Stored dataset items
+---+
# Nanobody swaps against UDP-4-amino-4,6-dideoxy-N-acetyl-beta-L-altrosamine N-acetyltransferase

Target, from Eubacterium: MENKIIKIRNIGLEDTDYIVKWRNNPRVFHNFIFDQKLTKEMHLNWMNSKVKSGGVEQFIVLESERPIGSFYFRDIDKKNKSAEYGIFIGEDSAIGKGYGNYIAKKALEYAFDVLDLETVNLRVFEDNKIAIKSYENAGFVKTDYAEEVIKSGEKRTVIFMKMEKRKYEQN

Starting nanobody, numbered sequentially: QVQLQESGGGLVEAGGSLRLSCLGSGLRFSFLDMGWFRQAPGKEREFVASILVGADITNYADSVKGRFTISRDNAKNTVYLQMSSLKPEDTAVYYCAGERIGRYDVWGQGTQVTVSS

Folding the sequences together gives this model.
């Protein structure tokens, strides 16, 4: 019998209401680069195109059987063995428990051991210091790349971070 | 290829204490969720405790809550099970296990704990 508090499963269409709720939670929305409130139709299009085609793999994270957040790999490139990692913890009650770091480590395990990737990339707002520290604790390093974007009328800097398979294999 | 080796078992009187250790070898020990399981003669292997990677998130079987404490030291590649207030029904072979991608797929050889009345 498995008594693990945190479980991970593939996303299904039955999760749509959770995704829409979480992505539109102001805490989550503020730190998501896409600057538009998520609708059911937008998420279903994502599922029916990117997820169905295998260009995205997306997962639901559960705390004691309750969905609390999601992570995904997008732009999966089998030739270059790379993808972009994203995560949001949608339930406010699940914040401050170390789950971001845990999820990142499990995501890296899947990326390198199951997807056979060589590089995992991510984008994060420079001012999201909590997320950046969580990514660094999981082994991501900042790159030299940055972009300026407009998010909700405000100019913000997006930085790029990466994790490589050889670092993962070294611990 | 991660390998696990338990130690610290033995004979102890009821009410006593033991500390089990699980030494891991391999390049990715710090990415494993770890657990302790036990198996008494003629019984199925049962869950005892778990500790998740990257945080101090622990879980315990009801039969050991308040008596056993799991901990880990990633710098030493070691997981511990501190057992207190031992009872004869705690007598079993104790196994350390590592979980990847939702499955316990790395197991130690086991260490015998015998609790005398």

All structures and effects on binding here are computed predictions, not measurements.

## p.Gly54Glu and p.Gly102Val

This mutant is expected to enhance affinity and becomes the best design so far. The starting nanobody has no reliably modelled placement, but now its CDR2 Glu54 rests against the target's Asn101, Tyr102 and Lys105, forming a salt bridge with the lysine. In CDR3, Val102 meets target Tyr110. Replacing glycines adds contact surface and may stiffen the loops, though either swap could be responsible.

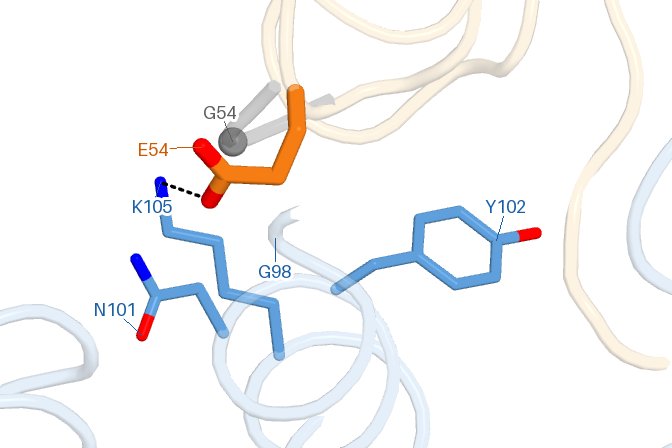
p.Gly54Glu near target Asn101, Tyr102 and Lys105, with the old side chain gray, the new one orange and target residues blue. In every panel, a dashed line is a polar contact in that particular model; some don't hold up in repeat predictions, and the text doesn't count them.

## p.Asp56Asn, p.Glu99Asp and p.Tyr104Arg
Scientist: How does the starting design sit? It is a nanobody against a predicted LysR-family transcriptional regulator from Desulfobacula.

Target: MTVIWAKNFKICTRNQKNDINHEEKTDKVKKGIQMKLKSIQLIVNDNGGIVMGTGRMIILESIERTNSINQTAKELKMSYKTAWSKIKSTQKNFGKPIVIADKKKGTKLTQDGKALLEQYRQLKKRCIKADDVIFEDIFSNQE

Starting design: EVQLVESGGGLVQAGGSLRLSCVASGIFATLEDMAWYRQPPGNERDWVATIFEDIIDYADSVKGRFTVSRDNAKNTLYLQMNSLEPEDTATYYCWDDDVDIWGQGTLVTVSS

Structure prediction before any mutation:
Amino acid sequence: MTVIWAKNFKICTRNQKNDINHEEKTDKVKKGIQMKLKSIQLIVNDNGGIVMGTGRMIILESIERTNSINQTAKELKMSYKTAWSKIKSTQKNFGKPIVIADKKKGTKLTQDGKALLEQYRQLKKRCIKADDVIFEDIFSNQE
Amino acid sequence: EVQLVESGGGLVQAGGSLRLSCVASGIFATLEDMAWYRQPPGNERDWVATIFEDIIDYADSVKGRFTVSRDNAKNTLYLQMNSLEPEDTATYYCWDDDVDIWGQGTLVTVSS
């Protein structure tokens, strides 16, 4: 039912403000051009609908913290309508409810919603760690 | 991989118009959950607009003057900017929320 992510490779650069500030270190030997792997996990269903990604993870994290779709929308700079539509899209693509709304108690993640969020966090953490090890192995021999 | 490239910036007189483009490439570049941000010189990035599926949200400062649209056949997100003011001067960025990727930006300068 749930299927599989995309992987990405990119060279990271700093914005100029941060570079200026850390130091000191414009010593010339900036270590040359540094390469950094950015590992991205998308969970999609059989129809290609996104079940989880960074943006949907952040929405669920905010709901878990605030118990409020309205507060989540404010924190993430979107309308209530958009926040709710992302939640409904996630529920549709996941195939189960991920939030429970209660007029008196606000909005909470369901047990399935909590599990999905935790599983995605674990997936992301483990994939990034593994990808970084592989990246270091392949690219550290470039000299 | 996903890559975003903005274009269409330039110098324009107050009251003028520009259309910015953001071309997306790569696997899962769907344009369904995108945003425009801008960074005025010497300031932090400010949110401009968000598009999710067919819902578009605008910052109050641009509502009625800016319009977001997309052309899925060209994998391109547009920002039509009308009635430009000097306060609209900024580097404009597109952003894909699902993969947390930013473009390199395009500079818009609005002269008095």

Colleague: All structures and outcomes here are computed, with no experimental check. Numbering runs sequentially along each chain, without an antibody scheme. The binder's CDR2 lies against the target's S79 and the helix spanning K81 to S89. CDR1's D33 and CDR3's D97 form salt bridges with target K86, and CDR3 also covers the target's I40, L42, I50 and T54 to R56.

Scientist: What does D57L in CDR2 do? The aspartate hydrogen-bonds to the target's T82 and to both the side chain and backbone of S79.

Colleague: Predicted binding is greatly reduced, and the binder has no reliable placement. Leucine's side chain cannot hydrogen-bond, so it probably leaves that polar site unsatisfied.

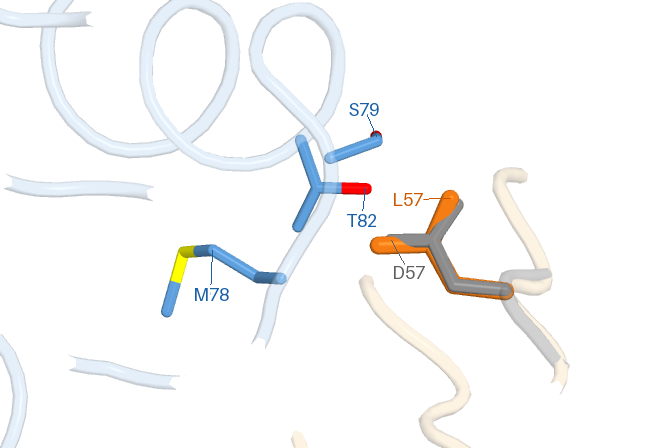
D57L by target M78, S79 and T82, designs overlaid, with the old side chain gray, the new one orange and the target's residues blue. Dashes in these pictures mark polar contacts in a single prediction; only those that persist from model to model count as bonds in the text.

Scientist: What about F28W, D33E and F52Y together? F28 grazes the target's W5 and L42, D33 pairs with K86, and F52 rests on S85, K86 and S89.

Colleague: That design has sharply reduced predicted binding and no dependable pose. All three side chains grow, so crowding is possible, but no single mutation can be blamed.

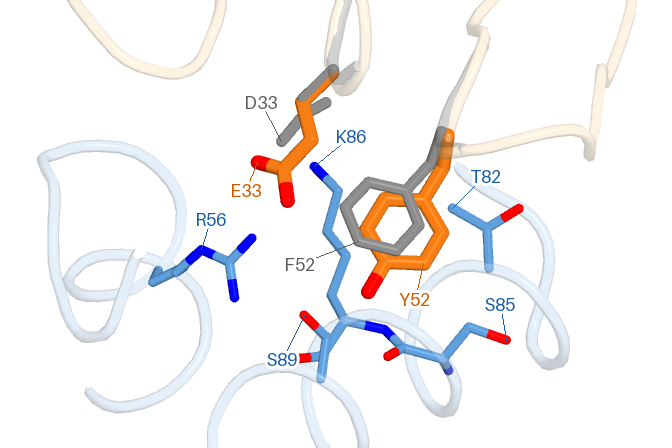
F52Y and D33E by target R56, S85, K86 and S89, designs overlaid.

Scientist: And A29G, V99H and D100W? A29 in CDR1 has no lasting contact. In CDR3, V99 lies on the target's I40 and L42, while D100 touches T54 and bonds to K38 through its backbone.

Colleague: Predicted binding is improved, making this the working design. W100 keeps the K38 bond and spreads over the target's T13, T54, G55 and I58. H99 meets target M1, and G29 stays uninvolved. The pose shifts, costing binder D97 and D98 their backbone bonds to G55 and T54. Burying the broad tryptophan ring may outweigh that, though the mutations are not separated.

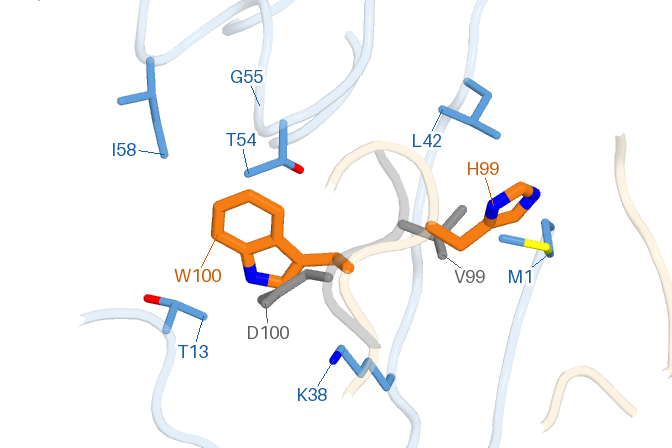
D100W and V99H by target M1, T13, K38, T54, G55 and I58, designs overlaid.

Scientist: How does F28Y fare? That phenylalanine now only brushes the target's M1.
+---+
> [Task instructions]
Find "p.Gly54Glu near target" in the entries above and copy that whole line exactly, then each line after it through the line that contains "Scientist: How does the".

> [Answer]
p.Gly54Glu near target Asn101, Tyr102 and Lys105, with the old side chain gray, the new one orange and target residues blue. In every panel, a dashed line is a polar contact in that particular model; some don't hold up in repeat predictions, and the text doesn't count them.

## p.Asp56Asn, p.Glu99Asp and p.Tyr104Arg
Scientist: How does the starting design sit? It is a nanobody against a predicted LysR-family transcriptional regulator from Desulfobacula.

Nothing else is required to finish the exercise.